O uso de doses altas de PMMA também pode levar à necrose, posto que o plástico pode acabar comprimindo vasos sanguíneos, levando à morte das células.
O Conselho Federal de Medicina (CFM) proibiu nesta sexta-feira, 29, o uso de polimetilmetacrilato (PMMA) para finalidades estéticas ou reparadoras. O PMMA é utilizado como substância preenchedora em procedimentos estéticos. A única exceção permitida pelo CFM é para o tratamento de lipodistrofia em pacientes com HIV/Aids, que deve ser realizado em unidades de alta complexidade credenciadas pelo Sistema Único de Saúde (SUS) e em conformidade com protocolos clínicos e diretrizes terapêuticas do Ministério da Saúde.
Segundo o CFM, a resolução proibindo o PMMA será publicada na próxima terça-feira (2 de junho), enquanto na segunda-feira (1º), uma entrevista coletiva sobre a questão será concedida pelo presidente do órgão, José Hiran da Silva Gallo, e pela relatora da resolução, a cirurgiã plástica e conselheira federal Graziela Bonin. O CFM já havia solicitado a proibição do PMMA à Agência Nacional de Vigilância Sanitária (Anvisa) anteriormente.
O PMMA é um tipo de plástico que possui diversas aplicações, da indústria à medicina. No campo estético, costuma ser usado como gel para preencher pequenas áreas superficiais da pele (preenchimento cutâneo). A Anvisa determinava que a dosagem usada fosse estritamente a necessária para correção das irregularidades, devendo o procedimento ser feito exclusivamente por médicos treinados, com indicações claras de locais do corpo e concentração por mililitro. Para preenchimentos subcutâneos (camadas mais profundas), o profissional precisava ser registrado na Anvisa, pois o produto é considerado de alto risco.
Mortes associadas
Na última terça-feira (26), uma mulher morreu em São Paulo após preenchimento com PMMA nos glúteos e coxas. Outros casos anteriores incluem:
- Aline Maria Ferreira da Silva, influenciadora e modelo, morta em julho de 2024 aos 33 anos.
- Andressa Urach, modelo que ficou entre a vida e a morte em 2014 após uso de PMMA e hidrogel, mas se recuperou.
A Sociedade Brasileira de Dermatologia (SBD) alerta que o PMMA pode causar reações de curto prazo, como edemas, inflamações, alergias e formação de granulomas, e efeitos tardios, anos após a aplicação.
Quais os riscos do PMMA?
Em entrevista ao Estadão em 2024, a cirurgiã plástica Marcela Cammarota, membro do conselho científico e porta-voz da Sociedade Brasileira de Cirurgia Plástica (SBCP), afirmou que a associação é contrária ao uso estético do PMMA. Ela explicou que a substância é usada na forma de microesferas, cujo tamanho precisa ser específico para não ser rejeitada pelo organismo:
- Microesferas muito pequenas podem ser engolidas pelas células, provocando reação imunológica.

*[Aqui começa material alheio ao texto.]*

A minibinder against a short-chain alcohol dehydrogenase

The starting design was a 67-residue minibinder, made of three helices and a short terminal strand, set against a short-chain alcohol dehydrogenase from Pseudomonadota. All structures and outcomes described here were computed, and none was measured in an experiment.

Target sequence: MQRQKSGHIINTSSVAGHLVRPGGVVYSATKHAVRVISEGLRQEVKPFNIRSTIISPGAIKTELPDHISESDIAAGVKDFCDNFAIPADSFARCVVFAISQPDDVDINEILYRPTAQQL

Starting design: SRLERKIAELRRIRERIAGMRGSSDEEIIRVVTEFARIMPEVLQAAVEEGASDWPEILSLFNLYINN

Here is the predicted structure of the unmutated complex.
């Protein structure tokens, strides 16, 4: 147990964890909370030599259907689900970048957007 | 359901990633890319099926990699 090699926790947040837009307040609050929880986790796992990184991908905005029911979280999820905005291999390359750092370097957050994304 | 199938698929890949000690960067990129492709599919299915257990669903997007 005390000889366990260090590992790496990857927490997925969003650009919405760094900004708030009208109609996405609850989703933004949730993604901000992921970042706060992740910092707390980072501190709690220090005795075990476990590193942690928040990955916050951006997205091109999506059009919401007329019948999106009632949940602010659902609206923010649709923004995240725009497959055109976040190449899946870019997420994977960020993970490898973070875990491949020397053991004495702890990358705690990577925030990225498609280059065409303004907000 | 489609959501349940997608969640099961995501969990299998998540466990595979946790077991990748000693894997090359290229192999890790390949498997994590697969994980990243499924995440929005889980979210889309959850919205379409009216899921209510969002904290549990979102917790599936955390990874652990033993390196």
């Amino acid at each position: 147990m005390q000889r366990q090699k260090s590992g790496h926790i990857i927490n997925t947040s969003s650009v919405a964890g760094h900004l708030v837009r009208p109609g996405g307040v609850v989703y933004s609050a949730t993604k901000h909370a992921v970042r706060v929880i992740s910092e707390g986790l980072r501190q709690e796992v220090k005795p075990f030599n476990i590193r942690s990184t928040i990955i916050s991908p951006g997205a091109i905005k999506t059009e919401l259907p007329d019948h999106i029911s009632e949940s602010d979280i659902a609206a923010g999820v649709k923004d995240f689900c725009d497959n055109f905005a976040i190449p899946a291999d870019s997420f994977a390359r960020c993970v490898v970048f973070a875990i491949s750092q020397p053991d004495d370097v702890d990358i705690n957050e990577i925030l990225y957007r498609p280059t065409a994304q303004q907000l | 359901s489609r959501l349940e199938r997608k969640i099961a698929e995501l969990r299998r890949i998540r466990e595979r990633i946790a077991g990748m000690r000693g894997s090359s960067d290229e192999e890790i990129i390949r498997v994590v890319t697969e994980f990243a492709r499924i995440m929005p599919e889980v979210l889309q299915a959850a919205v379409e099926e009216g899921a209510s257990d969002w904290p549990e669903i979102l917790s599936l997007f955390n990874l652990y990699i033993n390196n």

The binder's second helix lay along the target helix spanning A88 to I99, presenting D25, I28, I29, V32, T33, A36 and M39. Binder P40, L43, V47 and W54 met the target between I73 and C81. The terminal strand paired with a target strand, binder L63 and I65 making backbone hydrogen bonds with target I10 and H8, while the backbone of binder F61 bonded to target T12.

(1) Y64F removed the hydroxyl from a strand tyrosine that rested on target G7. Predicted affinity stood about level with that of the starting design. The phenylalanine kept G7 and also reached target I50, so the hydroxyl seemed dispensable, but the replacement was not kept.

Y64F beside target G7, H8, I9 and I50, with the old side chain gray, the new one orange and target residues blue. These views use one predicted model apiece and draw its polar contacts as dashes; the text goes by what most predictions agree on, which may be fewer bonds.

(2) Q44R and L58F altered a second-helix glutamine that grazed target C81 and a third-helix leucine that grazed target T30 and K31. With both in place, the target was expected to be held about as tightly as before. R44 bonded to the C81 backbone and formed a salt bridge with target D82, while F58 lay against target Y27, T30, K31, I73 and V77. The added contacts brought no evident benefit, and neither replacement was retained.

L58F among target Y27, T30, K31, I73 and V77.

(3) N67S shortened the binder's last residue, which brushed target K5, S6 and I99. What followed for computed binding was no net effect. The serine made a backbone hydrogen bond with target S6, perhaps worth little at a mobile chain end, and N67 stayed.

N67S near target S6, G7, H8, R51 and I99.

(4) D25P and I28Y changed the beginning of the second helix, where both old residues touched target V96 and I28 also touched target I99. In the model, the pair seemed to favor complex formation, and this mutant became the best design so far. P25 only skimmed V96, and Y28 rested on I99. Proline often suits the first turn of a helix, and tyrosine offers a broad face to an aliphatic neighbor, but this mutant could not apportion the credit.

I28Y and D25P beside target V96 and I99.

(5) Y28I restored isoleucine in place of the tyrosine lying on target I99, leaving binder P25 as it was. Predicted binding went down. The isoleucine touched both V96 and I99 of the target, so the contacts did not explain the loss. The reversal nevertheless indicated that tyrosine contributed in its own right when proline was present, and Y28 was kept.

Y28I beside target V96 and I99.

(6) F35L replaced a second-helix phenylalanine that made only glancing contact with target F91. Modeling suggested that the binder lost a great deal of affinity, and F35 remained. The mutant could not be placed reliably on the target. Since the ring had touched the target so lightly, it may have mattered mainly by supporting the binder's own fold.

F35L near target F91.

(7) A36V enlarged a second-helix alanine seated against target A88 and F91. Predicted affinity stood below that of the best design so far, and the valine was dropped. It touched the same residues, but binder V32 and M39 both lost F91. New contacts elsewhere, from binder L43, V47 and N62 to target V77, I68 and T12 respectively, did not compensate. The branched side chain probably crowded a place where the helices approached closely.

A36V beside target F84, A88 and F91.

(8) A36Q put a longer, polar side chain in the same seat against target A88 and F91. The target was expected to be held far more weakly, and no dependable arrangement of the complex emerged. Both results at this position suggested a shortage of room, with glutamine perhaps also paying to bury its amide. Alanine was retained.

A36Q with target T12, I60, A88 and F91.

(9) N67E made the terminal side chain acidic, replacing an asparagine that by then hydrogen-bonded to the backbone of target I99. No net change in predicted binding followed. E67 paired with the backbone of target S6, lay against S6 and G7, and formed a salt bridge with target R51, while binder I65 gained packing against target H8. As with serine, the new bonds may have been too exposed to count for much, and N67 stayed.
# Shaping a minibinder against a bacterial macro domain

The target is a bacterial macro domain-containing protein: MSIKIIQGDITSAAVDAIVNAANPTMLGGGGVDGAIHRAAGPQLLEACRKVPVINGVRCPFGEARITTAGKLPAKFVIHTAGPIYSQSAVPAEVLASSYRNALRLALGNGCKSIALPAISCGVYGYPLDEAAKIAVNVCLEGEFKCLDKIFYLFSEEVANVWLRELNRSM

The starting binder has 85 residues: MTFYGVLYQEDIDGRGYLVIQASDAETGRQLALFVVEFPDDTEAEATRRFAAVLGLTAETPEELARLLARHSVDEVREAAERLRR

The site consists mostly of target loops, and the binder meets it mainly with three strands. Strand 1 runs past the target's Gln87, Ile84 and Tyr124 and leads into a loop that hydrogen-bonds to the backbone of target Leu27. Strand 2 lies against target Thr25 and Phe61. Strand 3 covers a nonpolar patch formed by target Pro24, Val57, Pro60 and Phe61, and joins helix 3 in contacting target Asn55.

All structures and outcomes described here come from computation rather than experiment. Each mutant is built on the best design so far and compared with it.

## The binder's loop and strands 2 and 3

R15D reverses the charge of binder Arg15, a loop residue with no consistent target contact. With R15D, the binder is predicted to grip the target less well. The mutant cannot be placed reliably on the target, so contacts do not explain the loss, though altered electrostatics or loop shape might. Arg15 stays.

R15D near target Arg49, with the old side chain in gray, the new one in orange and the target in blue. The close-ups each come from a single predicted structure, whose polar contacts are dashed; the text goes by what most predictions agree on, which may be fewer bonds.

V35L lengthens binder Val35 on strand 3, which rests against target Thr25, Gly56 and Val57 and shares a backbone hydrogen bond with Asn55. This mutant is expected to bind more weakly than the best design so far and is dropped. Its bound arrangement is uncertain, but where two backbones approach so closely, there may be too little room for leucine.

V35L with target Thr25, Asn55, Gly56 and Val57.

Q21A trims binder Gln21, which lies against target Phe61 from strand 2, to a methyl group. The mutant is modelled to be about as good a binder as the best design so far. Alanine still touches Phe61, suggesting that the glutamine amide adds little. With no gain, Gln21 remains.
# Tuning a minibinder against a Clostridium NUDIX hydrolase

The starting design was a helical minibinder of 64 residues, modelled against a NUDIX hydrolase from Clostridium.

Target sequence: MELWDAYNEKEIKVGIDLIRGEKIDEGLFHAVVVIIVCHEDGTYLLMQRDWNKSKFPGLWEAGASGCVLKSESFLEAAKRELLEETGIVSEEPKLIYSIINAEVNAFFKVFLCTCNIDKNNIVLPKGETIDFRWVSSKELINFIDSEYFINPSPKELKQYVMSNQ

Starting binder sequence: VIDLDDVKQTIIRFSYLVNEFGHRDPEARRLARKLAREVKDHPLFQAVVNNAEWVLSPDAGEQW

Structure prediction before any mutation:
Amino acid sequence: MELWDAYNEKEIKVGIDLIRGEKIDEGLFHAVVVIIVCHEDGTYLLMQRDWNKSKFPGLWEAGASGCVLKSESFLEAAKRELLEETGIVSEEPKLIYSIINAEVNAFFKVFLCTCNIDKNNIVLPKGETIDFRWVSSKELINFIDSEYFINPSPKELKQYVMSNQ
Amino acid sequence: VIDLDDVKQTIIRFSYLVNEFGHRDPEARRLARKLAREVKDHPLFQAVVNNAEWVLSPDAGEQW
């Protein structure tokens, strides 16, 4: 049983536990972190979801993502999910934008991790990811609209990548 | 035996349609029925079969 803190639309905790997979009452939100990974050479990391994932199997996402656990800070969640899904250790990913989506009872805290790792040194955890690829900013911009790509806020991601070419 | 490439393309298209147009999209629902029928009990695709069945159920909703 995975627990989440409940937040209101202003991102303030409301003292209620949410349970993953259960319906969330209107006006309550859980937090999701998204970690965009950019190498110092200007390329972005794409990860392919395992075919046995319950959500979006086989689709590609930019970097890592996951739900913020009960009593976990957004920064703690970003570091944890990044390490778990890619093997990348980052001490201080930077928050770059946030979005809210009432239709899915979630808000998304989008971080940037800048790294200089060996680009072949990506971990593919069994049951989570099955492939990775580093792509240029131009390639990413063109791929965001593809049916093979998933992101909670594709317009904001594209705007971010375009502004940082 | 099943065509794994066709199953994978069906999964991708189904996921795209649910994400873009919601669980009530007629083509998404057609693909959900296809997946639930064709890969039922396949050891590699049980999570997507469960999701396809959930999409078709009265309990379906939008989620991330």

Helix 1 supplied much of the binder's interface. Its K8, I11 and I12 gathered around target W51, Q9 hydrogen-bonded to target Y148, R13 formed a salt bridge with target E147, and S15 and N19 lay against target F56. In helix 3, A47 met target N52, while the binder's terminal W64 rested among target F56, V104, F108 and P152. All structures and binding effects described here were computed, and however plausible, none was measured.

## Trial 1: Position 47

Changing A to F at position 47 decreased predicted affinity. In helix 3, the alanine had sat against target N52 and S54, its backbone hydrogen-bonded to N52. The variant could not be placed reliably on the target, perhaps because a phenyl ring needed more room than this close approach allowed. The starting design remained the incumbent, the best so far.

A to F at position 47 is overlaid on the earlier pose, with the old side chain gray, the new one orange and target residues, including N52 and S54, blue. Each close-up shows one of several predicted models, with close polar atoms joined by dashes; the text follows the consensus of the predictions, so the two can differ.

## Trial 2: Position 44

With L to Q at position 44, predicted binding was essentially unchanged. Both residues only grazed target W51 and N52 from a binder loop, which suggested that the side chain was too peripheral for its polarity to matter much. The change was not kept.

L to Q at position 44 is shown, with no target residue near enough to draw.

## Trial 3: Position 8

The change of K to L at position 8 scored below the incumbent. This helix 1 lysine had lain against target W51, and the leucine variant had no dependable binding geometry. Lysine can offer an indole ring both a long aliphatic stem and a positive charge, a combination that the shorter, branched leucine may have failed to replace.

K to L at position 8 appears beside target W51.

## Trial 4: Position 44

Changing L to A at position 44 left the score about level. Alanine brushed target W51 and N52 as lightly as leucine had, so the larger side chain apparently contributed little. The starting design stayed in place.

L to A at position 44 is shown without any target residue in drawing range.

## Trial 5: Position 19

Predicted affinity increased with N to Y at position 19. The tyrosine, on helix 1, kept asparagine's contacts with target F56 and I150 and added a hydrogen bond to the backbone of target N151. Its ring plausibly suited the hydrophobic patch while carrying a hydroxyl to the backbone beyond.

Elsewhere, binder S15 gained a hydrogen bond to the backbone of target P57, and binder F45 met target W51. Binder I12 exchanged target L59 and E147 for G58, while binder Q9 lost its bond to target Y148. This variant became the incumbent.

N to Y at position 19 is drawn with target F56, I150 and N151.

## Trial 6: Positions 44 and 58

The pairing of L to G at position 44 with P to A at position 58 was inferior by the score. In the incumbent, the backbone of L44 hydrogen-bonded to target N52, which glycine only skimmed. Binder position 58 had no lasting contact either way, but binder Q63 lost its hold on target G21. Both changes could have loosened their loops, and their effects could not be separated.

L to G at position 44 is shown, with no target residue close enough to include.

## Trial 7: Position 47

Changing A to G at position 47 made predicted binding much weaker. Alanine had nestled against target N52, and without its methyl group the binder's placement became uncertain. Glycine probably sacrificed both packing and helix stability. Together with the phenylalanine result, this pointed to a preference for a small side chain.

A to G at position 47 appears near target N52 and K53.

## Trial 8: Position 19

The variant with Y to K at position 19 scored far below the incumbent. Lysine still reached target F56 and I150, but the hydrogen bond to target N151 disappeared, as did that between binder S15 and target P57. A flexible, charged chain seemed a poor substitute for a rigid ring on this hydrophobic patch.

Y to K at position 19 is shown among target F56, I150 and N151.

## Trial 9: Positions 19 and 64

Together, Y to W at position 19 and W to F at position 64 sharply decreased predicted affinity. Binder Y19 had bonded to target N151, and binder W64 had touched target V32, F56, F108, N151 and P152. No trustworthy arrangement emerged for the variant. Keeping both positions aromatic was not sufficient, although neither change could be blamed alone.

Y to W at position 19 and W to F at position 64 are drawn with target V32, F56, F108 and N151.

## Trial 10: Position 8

- Microesferas muito grandes podem causar inflamações e serem expulsas pelo corpo.
Essas reações podem se tornar crônicas, exigindo remoção do PMMA e, às vezes, do tecido ao redor, causando lesões e deformidades. O uso de doses altas também pode causar necrose, comprimindo vasos sanguíneos. Além disso, infecções podem ocorrer, sendo de difícil tratamento com antibióticos, caso bactérias penetrem no material.